What is clear here is that if it is true that, indeed, his employee, Ms. Ampadu, caused a slice, or even an entire pie of pizza, to burn beyond edibility, the first line of disciplinary measure definitely ought not to have been physical assault. To be certain, corporal punishment ought not to under any circumstances have entered into the equation. The first line of employee discipline ought to have been a reduction in the wages of the allegedly negligent worker/employee commensurate with the retail value of the burnt pizza. Ms. Ampadu could also have been suspended from work without pay commensurate with the amount of loss involved. And based on the employee’s general work habit or professional track-record, Mr. Gyu Lee could also have promptly fired Ms. Ampadu. Violently putting his hand on the worker went beyond the terms of his authority as an employer or proprietor of the Peterpan Restaurant. This is where Labor Minister Haruna Iddrisu could make himself more worthy of the portfolio which he has been misguidedly using to get the University of Development Studies (UDS) named after the indelibly bloody Chairman Jerry John Rawlings.

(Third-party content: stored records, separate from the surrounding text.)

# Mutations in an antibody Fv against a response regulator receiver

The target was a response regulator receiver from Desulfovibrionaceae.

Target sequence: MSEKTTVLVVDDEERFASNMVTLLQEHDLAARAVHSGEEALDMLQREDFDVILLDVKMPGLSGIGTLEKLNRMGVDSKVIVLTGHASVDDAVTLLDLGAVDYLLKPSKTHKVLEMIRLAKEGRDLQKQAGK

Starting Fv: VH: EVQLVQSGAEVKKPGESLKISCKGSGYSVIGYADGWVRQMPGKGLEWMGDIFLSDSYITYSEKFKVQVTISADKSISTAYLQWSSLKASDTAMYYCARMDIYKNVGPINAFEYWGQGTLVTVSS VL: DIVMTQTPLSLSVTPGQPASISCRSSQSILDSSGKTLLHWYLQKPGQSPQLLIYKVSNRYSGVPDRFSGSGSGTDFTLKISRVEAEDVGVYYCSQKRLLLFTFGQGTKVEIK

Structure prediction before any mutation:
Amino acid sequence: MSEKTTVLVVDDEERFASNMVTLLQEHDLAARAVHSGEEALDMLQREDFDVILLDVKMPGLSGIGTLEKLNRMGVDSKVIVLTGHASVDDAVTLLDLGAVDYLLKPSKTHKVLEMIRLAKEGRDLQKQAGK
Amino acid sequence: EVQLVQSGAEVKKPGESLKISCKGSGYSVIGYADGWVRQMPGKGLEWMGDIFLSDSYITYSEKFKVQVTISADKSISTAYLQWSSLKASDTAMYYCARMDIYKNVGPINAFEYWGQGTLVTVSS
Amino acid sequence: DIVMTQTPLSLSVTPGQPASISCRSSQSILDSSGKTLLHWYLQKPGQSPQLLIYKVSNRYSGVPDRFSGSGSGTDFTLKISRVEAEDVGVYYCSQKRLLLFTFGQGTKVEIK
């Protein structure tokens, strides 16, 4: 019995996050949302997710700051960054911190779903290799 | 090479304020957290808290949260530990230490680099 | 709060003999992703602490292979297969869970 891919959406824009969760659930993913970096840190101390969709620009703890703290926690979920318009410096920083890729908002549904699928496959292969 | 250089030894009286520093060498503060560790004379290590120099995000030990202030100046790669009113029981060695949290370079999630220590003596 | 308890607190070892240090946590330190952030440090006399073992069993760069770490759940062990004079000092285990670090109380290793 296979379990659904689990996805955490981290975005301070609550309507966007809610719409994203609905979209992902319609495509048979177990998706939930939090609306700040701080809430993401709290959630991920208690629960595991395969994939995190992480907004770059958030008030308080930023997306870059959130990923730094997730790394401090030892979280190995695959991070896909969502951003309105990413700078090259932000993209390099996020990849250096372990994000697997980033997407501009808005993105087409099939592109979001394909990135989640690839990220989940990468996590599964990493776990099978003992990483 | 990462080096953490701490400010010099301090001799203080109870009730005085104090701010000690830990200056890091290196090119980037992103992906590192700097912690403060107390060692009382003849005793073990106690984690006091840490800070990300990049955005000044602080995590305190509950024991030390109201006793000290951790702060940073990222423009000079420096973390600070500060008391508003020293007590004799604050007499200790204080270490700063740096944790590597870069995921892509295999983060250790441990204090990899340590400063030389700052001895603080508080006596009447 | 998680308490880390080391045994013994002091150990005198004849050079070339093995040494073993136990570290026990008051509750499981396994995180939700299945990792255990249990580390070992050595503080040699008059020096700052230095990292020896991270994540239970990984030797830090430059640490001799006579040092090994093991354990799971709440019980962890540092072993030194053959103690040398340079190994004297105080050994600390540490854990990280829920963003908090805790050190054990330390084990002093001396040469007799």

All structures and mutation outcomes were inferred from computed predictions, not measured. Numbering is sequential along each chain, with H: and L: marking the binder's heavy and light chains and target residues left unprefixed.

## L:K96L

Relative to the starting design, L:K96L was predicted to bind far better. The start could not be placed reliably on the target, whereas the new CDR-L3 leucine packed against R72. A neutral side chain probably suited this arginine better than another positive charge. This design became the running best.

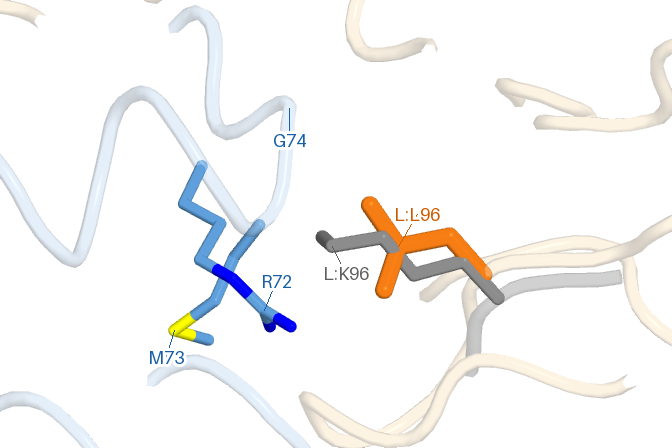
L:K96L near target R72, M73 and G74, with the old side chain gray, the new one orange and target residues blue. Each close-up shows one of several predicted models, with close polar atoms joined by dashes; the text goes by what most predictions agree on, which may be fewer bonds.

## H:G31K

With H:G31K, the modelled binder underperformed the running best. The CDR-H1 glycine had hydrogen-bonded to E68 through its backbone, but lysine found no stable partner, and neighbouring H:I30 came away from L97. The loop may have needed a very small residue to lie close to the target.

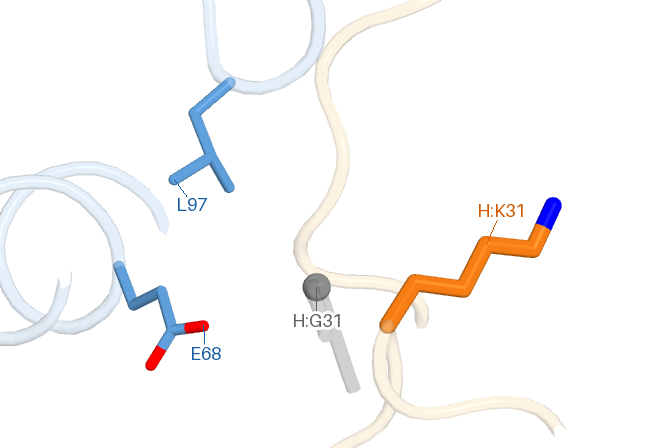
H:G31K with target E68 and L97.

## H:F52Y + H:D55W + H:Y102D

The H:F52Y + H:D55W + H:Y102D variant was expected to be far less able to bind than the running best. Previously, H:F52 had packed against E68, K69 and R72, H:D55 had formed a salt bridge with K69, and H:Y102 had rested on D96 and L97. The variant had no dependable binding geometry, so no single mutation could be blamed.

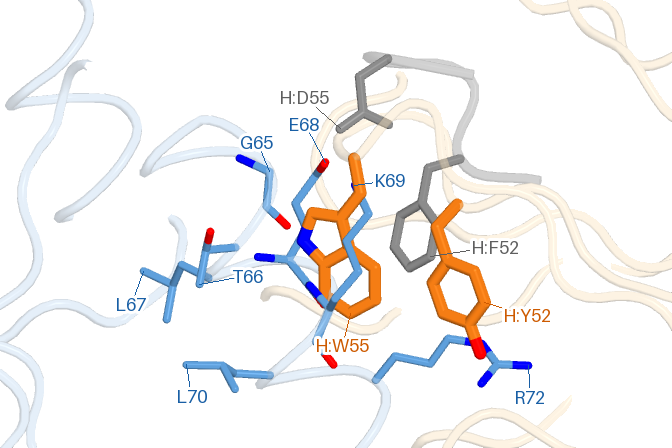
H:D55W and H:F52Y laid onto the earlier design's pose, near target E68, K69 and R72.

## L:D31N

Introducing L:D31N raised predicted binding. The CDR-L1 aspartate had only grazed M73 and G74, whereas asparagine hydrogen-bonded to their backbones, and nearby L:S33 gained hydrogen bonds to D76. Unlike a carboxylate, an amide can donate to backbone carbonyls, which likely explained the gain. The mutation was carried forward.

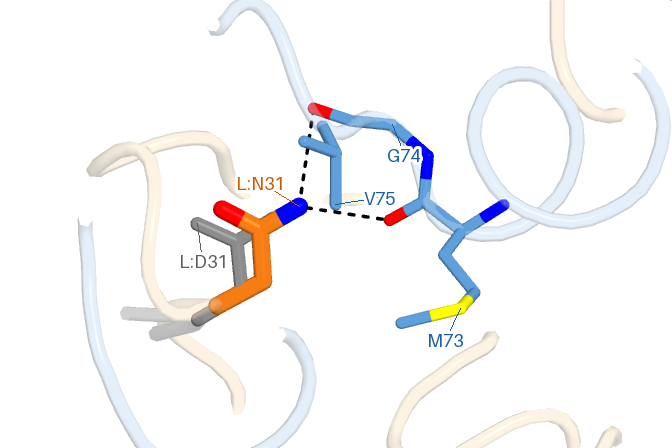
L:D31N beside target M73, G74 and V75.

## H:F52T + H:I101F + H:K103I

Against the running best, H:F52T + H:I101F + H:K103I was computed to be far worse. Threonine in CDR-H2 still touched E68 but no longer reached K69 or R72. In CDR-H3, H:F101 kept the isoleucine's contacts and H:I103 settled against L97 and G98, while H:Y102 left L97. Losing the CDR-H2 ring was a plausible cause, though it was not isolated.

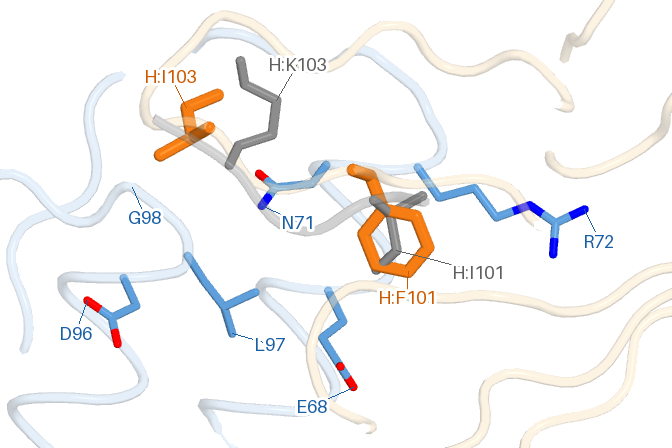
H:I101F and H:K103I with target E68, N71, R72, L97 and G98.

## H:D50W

I also have a problem with the way and manner in which the Airport Police Commander, Chief Superintendent Yaw Tetegah, reportedly handled the case. First of all, CSP Tetegah ought to have rushed the assault victim to the hospital in order to have Ms. Ampadu examined by a qualified medical practitioner and her report of hot-pizza slap/assault either confirmed or disproved. Calling for more witnesses does not promptly remedy the immediate medical assistance which the victim was likely in dire need of; it would also have provided a far more forensically objective evidence upon which police prosecutors could build their case. Knowing what I have known almost from birth about the general caliber of Ghanaian witnesses, especially where the accuser of a criminal offense is a rich personality, particularly a non-African, this line of criminal investigation is unlikely to yield much that is helpful or meaningful towards the securing of justice for the victim and the necessary exaction of discipline from the alleged culprit.

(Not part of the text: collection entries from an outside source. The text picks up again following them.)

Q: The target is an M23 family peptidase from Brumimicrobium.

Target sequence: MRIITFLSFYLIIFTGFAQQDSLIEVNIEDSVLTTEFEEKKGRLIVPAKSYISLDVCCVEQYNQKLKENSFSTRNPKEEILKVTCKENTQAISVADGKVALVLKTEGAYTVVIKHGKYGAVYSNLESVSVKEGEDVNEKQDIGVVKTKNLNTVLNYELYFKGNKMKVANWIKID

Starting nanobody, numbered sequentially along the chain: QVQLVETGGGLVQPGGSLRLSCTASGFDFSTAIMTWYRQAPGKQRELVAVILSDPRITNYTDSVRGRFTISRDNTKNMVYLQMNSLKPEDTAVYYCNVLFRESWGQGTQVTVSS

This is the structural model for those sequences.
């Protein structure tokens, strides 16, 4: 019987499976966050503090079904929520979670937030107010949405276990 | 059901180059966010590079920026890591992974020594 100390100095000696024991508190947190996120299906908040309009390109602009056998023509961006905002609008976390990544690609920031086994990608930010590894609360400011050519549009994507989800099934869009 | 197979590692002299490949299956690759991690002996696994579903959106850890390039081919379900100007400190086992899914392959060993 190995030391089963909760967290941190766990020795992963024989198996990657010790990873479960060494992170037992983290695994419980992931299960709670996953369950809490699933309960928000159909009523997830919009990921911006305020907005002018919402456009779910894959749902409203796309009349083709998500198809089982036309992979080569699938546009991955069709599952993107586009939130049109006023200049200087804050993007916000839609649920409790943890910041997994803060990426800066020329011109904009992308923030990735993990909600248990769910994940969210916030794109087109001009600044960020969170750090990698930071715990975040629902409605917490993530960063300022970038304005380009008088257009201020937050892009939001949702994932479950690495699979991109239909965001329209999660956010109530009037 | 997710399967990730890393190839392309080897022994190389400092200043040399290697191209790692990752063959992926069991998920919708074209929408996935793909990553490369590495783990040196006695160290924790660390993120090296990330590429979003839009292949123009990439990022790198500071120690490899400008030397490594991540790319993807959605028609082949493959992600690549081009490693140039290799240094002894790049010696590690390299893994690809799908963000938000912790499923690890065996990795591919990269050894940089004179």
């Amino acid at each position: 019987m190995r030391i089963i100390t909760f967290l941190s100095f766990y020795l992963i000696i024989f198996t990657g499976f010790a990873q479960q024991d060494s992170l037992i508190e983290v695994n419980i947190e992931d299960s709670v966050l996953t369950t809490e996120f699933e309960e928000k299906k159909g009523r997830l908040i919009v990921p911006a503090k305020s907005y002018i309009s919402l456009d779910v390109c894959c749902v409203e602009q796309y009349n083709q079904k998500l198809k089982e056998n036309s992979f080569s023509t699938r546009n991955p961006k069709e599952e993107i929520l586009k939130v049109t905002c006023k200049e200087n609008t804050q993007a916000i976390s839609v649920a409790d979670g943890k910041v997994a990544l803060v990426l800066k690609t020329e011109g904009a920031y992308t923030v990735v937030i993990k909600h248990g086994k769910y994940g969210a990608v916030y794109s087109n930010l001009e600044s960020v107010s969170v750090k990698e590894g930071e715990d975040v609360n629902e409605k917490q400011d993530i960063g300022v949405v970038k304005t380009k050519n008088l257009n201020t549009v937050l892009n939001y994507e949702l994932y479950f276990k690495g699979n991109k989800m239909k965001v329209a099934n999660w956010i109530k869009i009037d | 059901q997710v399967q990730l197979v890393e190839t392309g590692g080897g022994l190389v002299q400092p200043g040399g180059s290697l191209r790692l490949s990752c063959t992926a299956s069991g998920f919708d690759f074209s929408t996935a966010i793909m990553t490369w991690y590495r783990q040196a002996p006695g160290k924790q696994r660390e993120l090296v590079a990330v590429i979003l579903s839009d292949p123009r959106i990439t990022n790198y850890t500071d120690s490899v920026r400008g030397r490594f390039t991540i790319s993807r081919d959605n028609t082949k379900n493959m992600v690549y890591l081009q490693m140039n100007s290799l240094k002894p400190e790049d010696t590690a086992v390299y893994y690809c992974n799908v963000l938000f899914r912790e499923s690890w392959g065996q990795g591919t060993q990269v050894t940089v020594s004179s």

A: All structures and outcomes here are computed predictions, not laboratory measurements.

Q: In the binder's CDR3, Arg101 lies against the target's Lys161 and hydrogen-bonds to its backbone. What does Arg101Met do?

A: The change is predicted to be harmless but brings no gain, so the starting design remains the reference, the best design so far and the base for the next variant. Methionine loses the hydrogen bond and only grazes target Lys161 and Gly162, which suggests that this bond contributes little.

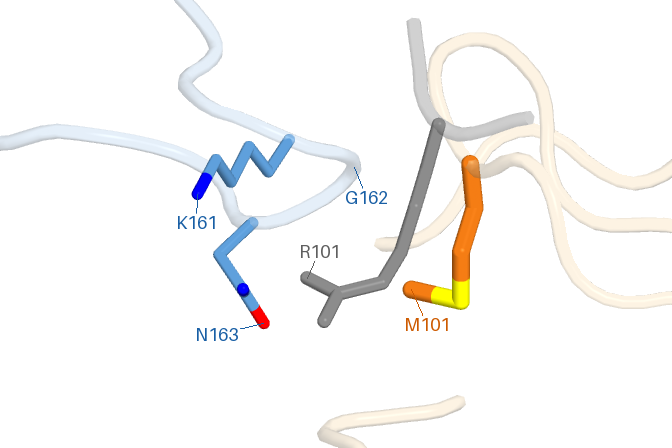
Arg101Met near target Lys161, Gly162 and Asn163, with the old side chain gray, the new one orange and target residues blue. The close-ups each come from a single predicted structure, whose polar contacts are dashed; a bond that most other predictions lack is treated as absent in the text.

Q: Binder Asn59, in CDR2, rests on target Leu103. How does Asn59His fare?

There is still an intolerably high level of inferiority complex, a pathological state of collective self-alienation that was partly engendered by Europe’s slavo-colonial domination of Africans. This postcolonial trauma may be aptly envisaged to have worsened over the years, as successive post-independence governments and their leaders have proven time and time again that the average African politician is scarcely the coequal of his/her European counterpart, in terms of managerial competence and leadership and/or social responsibility. As a people, our level of self-respect leaves much to be desired, and it is this geo-cultural anomaly into which the worst behavioral traits of predators like Mr. Gyu Lee find wanton expression.

In other words, my unmistaken contention here is that Mr. Gyu Lee behaved in the boorishly intemperate manner that he did not because he was a Korean and Asian by race and/or citizenship, but largely because Ghanaians have yet to adequately demonstrate to most of the non-African foreigners who live and conduct business among us that we place a high premium or value on the worth of our African humanity.